[Given data]

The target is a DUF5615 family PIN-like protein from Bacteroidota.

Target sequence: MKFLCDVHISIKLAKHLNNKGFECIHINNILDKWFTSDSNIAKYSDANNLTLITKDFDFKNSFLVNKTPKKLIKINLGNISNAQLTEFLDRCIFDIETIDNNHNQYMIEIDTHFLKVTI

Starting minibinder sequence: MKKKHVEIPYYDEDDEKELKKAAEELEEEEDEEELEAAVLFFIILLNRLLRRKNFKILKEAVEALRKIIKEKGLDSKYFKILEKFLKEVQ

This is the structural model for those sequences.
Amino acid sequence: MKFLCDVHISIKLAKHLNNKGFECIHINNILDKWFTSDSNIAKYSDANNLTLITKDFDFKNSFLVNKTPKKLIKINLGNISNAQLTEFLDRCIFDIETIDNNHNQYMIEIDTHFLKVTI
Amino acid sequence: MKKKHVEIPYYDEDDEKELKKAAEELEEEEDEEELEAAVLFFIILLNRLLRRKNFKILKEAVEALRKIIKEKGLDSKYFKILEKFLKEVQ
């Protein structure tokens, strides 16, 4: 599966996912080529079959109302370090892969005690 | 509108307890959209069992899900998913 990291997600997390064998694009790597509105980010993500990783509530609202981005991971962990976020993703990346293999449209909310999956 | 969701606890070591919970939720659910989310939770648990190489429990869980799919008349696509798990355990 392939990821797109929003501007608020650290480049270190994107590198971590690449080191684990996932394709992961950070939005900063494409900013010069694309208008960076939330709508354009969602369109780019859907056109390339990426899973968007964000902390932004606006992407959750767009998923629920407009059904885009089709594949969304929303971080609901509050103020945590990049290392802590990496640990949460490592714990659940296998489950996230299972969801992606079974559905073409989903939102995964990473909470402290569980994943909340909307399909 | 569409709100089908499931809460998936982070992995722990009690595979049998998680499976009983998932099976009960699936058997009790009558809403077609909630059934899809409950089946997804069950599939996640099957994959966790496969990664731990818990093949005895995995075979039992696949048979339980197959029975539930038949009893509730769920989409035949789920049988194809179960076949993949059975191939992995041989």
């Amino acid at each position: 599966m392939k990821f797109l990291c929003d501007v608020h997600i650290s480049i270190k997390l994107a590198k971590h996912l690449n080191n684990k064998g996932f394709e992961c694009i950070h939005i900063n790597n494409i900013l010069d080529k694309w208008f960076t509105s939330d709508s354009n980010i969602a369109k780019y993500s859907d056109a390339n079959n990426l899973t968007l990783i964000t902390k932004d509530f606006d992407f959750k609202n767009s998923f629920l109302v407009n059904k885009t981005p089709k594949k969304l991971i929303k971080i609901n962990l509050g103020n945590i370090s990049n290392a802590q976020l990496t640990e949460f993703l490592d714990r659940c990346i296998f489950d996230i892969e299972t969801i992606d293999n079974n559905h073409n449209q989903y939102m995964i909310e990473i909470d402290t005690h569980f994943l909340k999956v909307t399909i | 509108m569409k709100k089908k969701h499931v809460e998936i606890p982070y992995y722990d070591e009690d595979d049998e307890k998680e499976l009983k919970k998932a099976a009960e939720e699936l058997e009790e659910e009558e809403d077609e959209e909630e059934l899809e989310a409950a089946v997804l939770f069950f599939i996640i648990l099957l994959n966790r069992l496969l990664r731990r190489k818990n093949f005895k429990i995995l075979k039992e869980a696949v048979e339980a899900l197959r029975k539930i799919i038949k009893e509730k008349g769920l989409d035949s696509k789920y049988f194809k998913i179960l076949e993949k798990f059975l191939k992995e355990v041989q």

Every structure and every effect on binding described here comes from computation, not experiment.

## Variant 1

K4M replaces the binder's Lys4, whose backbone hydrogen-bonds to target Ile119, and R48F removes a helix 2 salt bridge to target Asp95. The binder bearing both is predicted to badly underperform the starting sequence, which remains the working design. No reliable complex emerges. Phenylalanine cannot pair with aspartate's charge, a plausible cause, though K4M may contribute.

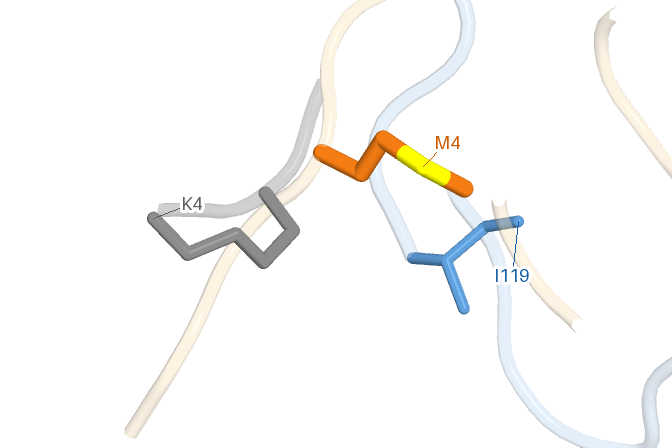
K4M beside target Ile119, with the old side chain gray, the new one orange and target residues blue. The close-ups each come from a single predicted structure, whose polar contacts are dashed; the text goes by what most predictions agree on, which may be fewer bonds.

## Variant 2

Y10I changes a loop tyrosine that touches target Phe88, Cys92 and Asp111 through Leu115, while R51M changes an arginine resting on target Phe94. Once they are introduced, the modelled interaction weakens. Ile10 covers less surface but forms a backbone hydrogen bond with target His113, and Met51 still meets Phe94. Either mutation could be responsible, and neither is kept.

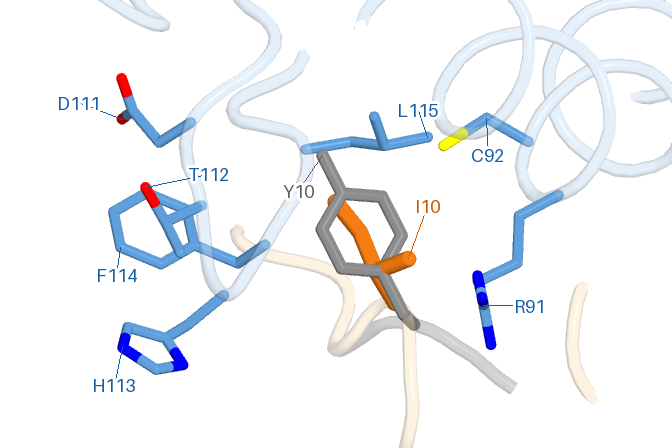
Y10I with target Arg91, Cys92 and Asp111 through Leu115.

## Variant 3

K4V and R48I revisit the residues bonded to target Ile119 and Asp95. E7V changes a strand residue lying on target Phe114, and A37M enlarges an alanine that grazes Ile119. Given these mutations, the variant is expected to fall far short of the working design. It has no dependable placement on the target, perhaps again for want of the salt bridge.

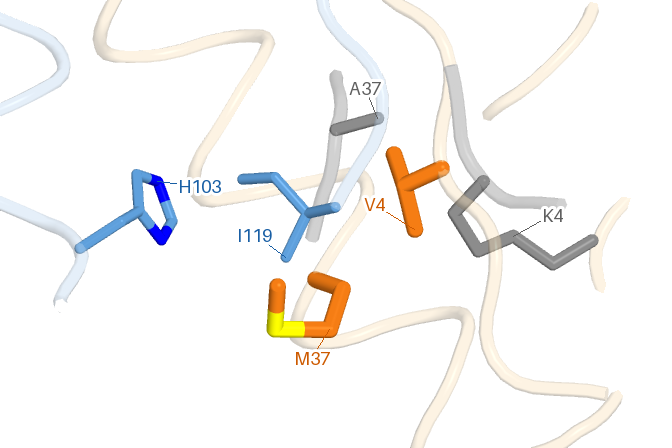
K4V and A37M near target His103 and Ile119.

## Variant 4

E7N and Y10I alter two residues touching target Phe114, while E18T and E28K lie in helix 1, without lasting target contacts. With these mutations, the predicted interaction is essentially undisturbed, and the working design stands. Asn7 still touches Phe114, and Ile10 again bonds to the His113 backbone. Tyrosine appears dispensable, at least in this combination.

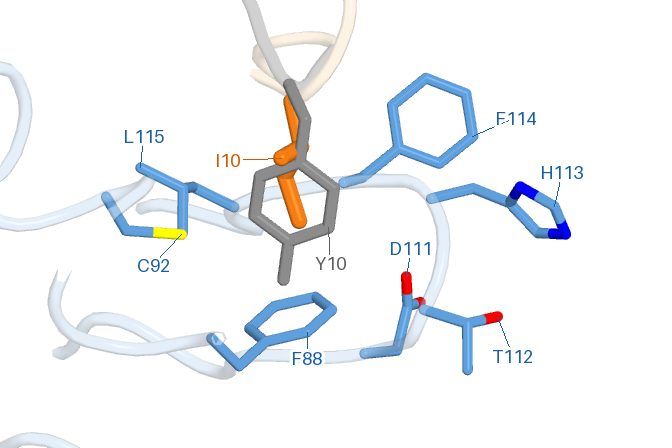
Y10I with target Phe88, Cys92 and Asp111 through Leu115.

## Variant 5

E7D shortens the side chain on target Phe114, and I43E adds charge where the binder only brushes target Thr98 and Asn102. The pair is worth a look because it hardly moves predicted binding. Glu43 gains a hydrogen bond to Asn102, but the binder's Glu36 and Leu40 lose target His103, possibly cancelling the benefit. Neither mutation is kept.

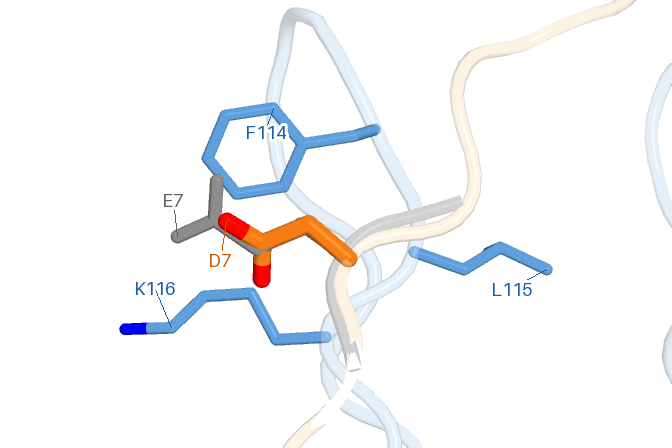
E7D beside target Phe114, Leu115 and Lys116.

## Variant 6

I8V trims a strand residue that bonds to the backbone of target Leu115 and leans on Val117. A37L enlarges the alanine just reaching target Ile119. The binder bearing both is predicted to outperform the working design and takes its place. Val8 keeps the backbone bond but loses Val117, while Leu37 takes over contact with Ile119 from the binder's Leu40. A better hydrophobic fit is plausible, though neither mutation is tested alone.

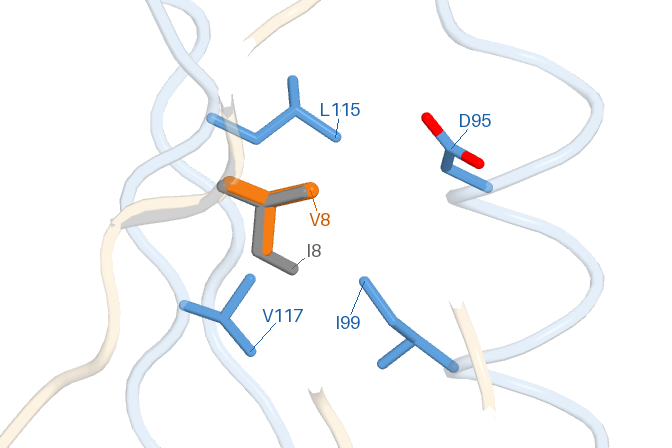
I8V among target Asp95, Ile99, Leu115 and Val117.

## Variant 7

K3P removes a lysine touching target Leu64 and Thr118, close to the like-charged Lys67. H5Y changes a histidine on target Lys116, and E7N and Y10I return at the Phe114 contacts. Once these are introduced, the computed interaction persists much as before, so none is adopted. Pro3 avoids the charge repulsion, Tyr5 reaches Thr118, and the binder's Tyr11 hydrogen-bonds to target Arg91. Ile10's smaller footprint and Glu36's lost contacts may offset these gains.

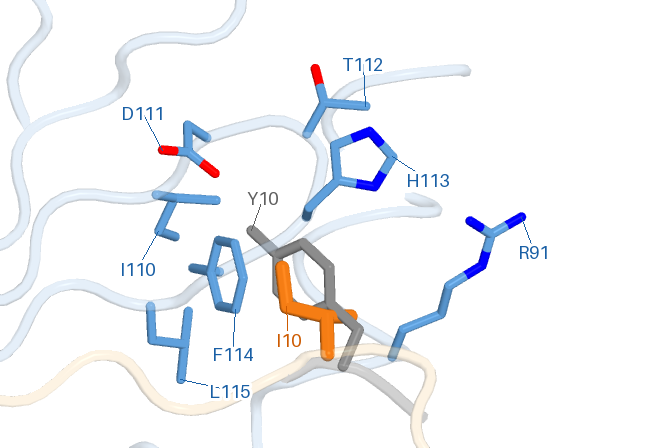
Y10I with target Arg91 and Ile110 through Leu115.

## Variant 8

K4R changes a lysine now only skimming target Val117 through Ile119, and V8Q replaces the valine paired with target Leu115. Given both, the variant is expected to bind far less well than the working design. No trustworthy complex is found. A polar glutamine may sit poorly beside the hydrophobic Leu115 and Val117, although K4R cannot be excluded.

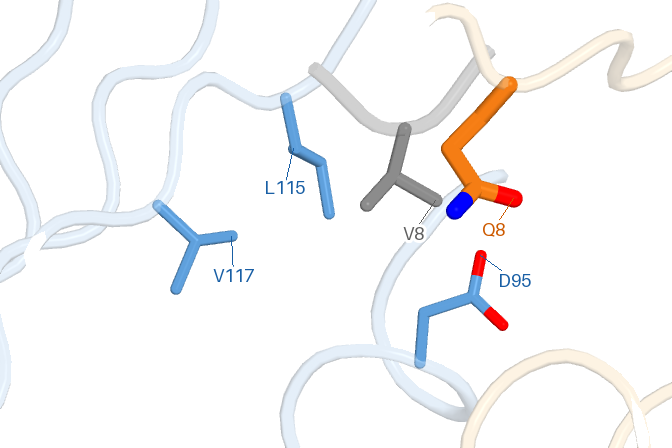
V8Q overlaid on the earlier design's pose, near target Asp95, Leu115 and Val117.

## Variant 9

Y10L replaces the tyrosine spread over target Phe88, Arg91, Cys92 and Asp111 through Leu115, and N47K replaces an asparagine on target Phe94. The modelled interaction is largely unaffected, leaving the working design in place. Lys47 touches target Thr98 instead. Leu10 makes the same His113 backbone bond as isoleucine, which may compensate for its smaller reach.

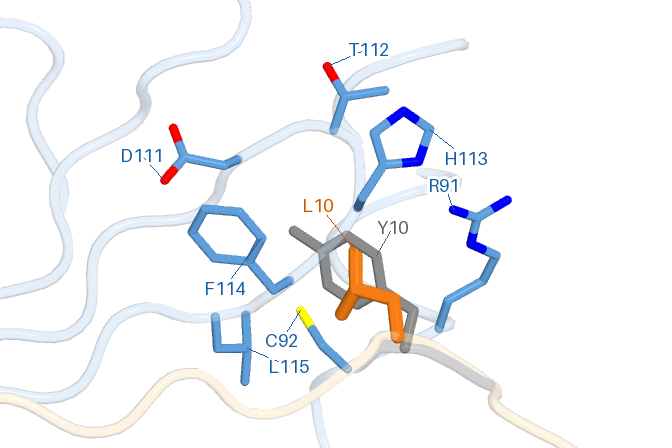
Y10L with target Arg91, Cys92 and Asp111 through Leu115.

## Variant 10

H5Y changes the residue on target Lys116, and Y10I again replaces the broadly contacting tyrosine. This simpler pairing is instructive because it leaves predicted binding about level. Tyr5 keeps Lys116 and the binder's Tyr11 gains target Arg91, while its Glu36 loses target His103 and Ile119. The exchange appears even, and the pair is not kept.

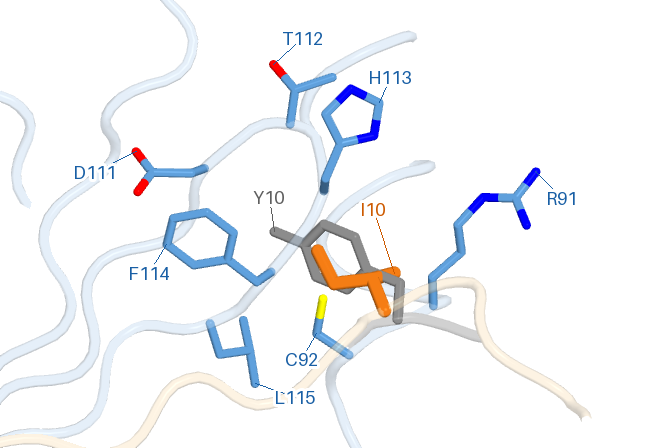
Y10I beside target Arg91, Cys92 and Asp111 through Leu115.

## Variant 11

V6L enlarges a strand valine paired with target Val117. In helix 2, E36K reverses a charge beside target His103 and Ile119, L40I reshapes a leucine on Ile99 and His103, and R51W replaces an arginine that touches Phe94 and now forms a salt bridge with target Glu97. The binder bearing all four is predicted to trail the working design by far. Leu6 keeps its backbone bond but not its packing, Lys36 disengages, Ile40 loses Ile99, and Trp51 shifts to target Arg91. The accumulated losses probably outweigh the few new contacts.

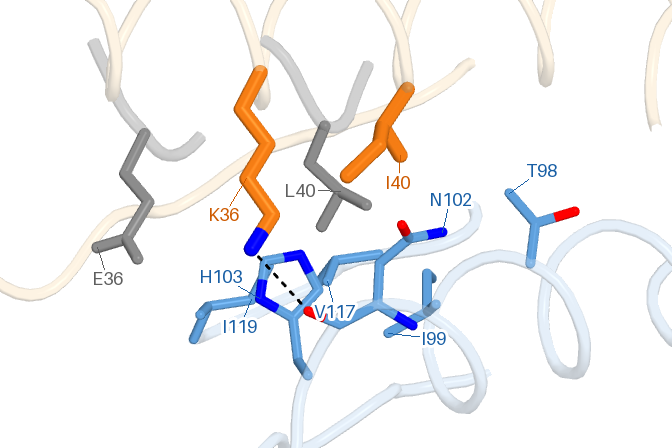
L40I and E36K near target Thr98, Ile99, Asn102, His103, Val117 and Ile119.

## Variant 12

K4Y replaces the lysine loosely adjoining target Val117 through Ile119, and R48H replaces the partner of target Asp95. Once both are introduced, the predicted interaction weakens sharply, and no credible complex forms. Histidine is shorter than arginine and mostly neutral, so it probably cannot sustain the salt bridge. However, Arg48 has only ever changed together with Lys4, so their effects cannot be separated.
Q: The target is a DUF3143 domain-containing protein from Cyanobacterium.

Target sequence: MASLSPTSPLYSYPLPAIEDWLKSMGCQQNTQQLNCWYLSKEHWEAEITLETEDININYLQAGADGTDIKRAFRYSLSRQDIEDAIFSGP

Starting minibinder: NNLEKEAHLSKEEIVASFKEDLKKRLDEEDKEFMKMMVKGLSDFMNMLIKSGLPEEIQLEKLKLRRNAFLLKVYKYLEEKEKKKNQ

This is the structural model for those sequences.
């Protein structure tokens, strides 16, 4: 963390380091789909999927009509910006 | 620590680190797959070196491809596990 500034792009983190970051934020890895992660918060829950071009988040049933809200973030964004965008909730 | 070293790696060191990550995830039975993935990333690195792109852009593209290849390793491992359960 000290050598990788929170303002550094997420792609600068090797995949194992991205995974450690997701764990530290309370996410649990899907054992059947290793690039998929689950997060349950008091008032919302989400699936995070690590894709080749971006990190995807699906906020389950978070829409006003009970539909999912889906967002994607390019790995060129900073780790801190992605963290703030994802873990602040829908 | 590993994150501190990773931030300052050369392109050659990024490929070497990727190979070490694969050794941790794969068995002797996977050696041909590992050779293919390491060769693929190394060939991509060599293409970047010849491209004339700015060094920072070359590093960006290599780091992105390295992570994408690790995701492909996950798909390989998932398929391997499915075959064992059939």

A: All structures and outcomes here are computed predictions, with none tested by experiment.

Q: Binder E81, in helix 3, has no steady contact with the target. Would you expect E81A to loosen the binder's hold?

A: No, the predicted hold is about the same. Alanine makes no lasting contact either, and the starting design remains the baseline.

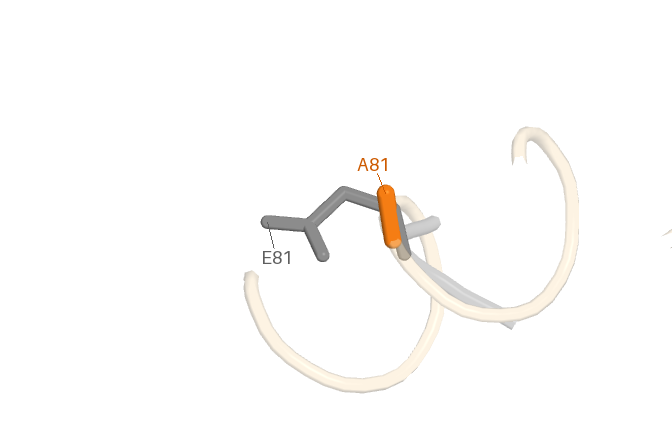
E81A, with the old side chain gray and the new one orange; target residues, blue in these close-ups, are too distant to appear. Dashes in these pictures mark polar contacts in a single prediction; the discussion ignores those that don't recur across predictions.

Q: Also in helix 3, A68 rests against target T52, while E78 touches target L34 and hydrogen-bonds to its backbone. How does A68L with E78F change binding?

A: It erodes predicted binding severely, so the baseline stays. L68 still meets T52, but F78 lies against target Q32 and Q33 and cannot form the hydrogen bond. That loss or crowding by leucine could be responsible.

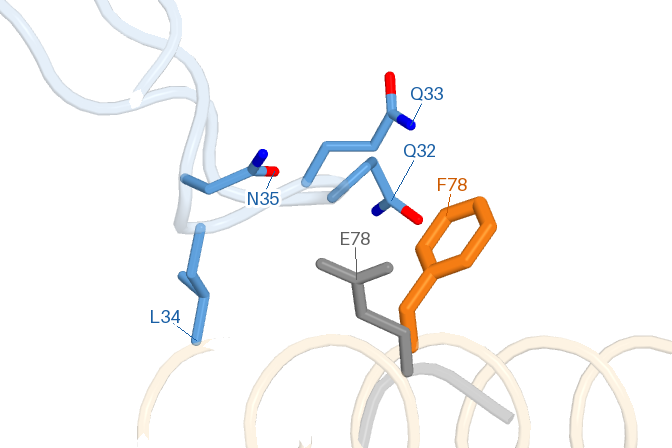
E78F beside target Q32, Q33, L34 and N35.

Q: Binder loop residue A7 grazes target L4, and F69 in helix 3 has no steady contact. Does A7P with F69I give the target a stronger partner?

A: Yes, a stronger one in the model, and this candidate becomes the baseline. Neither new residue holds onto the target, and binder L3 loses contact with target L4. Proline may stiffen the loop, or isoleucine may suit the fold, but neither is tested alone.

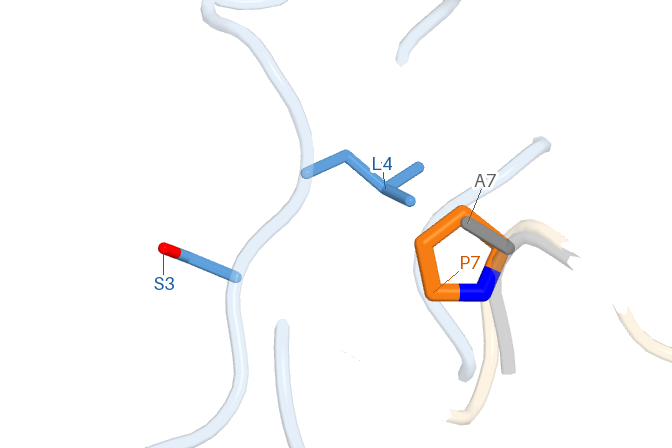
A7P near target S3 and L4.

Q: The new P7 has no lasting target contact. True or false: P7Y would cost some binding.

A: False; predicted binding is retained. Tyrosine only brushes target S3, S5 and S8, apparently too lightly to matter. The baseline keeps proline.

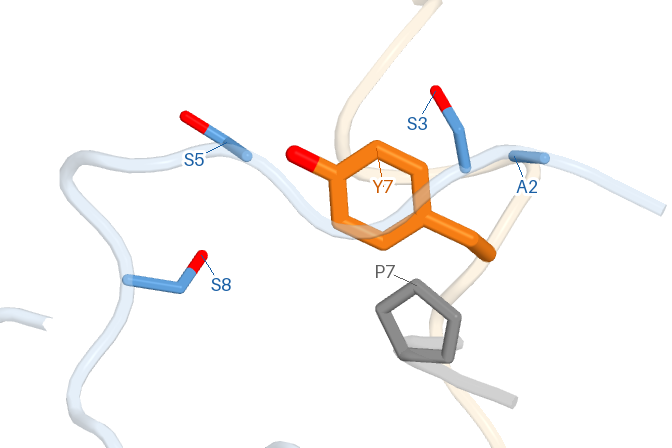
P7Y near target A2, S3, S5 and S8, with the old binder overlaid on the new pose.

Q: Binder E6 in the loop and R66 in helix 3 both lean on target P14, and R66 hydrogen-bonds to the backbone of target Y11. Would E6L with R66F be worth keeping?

[/Given data]

** Task requirements **
Your answer should be the lines above, word for word, from the line with "K4V and R48I" through the line with "E7D shortens the", minus the pictures.

** Written response **
K4V and R48I revisit the residues bonded to target Ile119 and Asp95. E7V changes a strand residue lying on target Phe114, and A37M enlarges an alanine that grazes Ile119. Given these mutations, the variant is expected to fall far short of the working design. It has no dependable placement on the target, perhaps again for want of the salt bridge.

K4V and A37M near target His103 and Ile119.

## Variant 4

E7N and Y10I alter two residues touching target Phe114, while E18T and E28K lie in helix 1, without lasting target contacts. With these mutations, the predicted interaction is essentially undisturbed, and the working design stands. Asn7 still touches Phe114, and Ile10 again bonds to the His113 backbone. Tyrosine appears dispensable, at least in this combination.

Y10I with target Phe88, Cys92 and Asp111 through Leu115.

## Variant 5

E7D shortens the side chain on target Phe114, and I43E adds charge where the binder only brushes target Thr98 and Asn102. The pair is worth a look because it hardly moves predicted binding. Glu43 gains a hydrogen bond to Asn102, but the binder's Glu36 and Leu40 lose target His103, possibly cancelling the benefit. Neither mutation is kept.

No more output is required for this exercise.